Monday, February 20, 2012

Meta-Blogging.


Blogging has to be one of the best experiences I have ever had with writing. I get to write the way I want to write. I don’t have to be formal or write a specific way. I don’t have to use paragraphs, write a works cited but I do have a set minimum. Usually when I have a set number of words, pages or even paragraphs it drives me nuts because I feel like I’m just writing to get to that number and get it done. But with the blogs it doesn’t seem like that, I start just writing of the top of my head and not thinking about errors and grammar and sentence structure but just writing what I’m thinking or want to say and I exceeds that minimum. Sometimes I struggle with coming up with my own topic to write about especially since we had that whole discussion on having a point when you write. Thanks to Ms. Wright now I have alternative topics to write about if I need them. I think I am growing as a writer because I’m learning to take chances with my writing and not worry about what’s wrong with what I’m writing because I can always go back and make it better. My first blog was on my first week of school and how hectic it was but I know the experience in the end will be worthwhile. I know that this will be one of those blogs I’m going to look back on in the future and see how much everything has changed and laugh about it. Best experiences. Blogging will be one of those experiences I will look back on. 

Sunday, February 12, 2012

Peer Reviewing...


Peer review this week has been going great to me. I can admit I was extremely nervous at first, not only about my peers reading my papers but knowing that I was going to have to be the judge of someone else’s memoir. Then I thought about it, I’m not there to judge anyone’s paper but to help them build a stronger paper. I remembered the article we read on Really Responding to Other Student’s writing. Once we got into our groups in class, my group decided that it would be best if we just read through the first paper together and then go over any comments we had to say, which was not what we were assigned to do. So we started over having to read our own paper out loud to everyone else and that made a massive difference. Reading out loud made me realize some of my mistakes in my memoir, listen to how my paper sounded to others and allowed them to hear how my paper was meant to sound. That was something I wish I would have thought to do many times in high school.

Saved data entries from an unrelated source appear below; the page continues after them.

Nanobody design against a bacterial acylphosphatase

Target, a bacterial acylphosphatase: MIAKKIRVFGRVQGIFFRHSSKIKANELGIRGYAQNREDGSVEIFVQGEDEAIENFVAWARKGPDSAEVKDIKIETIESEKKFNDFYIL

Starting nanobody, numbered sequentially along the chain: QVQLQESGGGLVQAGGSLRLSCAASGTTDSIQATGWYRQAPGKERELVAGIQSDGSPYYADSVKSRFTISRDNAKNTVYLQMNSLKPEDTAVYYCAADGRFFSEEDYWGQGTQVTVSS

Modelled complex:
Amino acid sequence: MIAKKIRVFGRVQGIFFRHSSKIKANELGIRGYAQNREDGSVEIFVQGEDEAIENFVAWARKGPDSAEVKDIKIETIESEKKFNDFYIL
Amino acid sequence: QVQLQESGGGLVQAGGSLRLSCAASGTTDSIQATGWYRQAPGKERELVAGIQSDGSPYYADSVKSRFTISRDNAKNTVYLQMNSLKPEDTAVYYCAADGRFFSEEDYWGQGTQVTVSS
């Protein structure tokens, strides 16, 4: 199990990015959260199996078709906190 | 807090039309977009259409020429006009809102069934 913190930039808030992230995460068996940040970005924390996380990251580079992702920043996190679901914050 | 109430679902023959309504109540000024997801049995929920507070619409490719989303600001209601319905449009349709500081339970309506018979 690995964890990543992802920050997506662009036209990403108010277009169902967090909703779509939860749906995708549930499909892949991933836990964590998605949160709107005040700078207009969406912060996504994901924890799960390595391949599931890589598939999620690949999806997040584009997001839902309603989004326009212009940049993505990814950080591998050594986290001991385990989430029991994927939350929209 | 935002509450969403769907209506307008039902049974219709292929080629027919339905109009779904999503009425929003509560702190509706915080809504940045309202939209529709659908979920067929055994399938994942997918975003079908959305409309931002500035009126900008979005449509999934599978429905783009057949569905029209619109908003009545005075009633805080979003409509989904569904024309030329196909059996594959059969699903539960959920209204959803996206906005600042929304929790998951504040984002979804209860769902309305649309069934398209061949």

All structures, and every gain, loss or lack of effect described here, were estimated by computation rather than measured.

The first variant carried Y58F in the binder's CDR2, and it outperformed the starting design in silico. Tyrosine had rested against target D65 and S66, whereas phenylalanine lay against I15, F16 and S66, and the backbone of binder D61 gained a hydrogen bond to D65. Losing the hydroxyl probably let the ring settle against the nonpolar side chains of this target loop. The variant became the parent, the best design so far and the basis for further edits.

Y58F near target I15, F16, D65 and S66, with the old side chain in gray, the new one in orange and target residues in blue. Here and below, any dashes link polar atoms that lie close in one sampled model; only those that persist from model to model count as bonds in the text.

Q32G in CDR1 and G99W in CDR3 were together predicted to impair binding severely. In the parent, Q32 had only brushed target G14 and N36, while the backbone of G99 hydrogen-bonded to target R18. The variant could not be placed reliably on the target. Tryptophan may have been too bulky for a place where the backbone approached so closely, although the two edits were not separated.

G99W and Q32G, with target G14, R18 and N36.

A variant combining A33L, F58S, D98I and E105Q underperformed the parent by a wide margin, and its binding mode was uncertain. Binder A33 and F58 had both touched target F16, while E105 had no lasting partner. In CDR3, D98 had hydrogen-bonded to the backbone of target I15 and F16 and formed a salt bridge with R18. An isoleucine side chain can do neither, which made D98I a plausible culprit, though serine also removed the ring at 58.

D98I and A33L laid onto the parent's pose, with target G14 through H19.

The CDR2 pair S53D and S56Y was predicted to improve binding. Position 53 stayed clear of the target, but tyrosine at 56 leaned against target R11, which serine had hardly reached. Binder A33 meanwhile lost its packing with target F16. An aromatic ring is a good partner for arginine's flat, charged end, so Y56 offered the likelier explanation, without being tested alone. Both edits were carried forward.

After reading the papers I was given all kinds of comments and feedback from my group members. The comments they gave me were more than what I expected, more than the usual grammar errors. They told me where I need to elaborate on things because to me I already know the people in my paper or the point I’m trying to get across in some sentences but that wasn’t coming across in my memoir. The homework that night, adding our comments on Microsoft word, gave me a chance to really say what I didn’t get to say in class and what I didn’t know how to say. I added anything I could think of in my comments that wasn’t clear, what I would like to know more on and where they were trying convey. When I was finished with my margin comments, I took the advice from the assigned reading and added a final mini paragraph at the end to summarize up my thoughts and add one final question.

The hardest struggle for me this far is coming up with the point in my own paper. I didn’t want a point that just summed up my memoir but a point that I could state and everyone of my examples lead back to that specific point. I’ve got somewhat of an idea and think I’m on the right track but I’m sure after these peer reviews I’ll have a pretty concise point in the end. 

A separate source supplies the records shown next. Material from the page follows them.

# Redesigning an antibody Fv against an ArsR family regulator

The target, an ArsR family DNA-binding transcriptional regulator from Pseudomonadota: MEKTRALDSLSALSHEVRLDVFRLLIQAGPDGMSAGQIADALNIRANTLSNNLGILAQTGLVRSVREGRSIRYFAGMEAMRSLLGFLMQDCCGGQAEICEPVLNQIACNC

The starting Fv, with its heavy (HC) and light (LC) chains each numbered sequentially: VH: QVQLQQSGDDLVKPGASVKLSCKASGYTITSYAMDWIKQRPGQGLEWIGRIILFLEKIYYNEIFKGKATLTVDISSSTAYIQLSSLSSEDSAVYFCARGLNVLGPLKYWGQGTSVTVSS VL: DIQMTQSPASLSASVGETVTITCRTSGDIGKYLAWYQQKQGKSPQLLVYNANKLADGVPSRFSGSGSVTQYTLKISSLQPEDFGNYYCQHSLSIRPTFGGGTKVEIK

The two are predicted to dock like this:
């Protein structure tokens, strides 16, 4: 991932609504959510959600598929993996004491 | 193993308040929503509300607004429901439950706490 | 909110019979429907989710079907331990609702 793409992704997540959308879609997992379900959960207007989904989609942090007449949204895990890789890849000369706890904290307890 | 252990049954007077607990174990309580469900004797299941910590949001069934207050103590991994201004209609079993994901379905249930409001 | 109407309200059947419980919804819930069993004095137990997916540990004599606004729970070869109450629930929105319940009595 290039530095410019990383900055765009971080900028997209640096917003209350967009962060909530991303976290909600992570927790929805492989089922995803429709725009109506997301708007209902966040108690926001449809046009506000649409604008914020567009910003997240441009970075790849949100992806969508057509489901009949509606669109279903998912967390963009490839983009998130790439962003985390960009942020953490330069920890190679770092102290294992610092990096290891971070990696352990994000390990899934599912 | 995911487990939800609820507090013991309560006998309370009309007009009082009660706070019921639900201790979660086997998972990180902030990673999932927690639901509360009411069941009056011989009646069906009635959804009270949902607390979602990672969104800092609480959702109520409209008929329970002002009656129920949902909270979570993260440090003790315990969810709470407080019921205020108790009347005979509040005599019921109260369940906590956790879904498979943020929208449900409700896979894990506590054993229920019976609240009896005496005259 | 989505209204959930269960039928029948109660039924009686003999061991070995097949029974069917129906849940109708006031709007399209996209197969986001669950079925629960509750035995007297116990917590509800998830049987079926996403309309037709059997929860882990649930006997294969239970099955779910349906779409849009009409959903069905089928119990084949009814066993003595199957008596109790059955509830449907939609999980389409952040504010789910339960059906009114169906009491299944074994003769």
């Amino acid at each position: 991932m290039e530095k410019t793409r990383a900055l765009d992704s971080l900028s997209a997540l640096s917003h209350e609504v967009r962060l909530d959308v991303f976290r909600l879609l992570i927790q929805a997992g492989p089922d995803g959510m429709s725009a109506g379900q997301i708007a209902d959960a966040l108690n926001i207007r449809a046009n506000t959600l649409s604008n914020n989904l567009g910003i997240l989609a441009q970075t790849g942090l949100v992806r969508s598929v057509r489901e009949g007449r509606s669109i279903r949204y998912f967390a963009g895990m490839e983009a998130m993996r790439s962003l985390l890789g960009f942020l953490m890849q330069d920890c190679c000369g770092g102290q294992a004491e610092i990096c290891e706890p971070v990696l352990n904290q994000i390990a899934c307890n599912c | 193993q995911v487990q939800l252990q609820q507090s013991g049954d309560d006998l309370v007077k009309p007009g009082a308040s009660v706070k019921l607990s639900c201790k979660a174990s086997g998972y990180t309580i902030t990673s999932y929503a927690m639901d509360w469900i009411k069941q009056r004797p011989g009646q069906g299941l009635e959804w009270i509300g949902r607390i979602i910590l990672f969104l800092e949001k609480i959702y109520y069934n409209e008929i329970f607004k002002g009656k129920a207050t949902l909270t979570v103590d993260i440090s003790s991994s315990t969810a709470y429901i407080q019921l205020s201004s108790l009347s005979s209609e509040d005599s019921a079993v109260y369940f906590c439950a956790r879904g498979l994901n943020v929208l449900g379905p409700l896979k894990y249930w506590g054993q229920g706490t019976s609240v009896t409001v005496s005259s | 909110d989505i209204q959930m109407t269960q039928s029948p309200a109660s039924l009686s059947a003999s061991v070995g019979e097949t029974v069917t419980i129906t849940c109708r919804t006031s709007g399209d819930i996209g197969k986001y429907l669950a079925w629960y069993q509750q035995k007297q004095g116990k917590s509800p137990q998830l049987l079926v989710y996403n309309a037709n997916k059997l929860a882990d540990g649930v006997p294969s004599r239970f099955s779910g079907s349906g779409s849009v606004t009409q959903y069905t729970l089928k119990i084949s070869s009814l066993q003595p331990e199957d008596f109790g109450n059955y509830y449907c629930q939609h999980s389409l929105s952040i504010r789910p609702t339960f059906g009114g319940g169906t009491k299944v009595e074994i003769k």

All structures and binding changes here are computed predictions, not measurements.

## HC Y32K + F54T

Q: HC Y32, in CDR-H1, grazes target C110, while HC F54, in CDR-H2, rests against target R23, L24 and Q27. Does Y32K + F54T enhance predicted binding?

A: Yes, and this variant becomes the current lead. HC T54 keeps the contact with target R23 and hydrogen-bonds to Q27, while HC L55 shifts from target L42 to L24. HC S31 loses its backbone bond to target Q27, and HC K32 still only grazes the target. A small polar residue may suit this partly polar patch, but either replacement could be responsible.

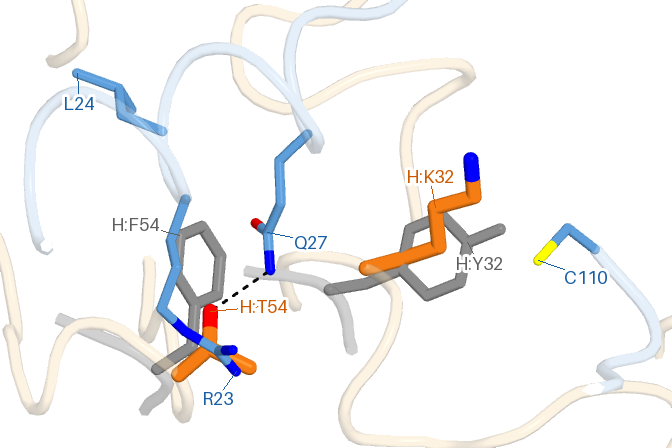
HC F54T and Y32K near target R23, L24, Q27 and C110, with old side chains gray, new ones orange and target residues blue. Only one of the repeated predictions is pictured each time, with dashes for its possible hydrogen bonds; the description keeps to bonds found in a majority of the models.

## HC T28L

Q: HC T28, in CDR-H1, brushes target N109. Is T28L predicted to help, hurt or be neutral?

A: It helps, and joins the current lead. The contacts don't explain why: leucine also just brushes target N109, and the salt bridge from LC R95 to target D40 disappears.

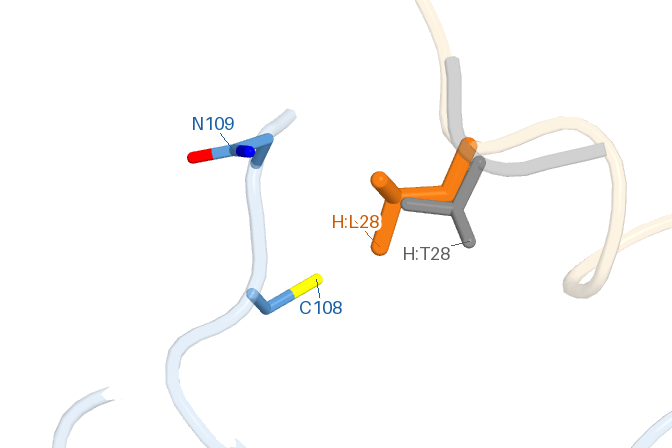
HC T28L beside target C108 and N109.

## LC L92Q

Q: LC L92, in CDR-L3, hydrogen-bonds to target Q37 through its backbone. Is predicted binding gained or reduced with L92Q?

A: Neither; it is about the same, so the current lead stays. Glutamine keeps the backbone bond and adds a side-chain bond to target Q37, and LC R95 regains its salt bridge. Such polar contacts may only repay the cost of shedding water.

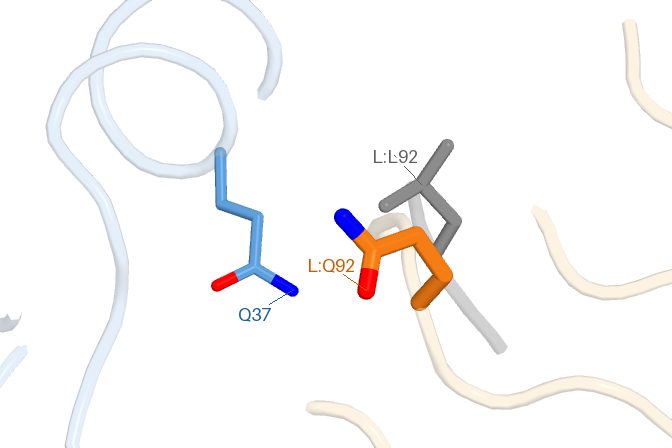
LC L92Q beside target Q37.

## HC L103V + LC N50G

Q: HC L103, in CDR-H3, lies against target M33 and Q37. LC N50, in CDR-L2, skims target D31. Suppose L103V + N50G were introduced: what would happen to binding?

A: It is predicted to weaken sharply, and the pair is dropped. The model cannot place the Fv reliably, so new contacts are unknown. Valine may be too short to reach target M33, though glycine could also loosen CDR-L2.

Wednesday, February 1, 2012

Why i'm still here...


Why I’m here continued…..

For today’s blog I wanted to continue on the free write from earlier because well I liked the topic or point!

I choose to come to college because I want to want to better myself in every way possible. Of course my mom played a big role in pushing me in this direction but it was ultimately my decision. Not many people in my family have graduated from college and I would be one of my grandmother’s first grandchildren to graduate. My parents would be beyond proud of me especially since my mom’s still in school furthering her degree and it’s inspirational to me. My dad never finished high school actually I think he dropped out his freshman year and I know me graduating from college would make him feel like he’s done something right. My closest friend just graduated last year from UNC Charlotte with superb grades and seeing the pressure he took on makes me have ten times more respect for him even if I’ve never told him that. I know I can do it and there’s no reason that I cannot. I have more than enough support.

College is suppose to help you get the better jobs and make more money and experience things you can only experience in college. I came to college to get all of that. I came to college not only for myself but for my family too. To make them and myself proud. I’m hoping that college will help me get far in life to where I won’t have to struggle as much. This should be an interesting couple of years.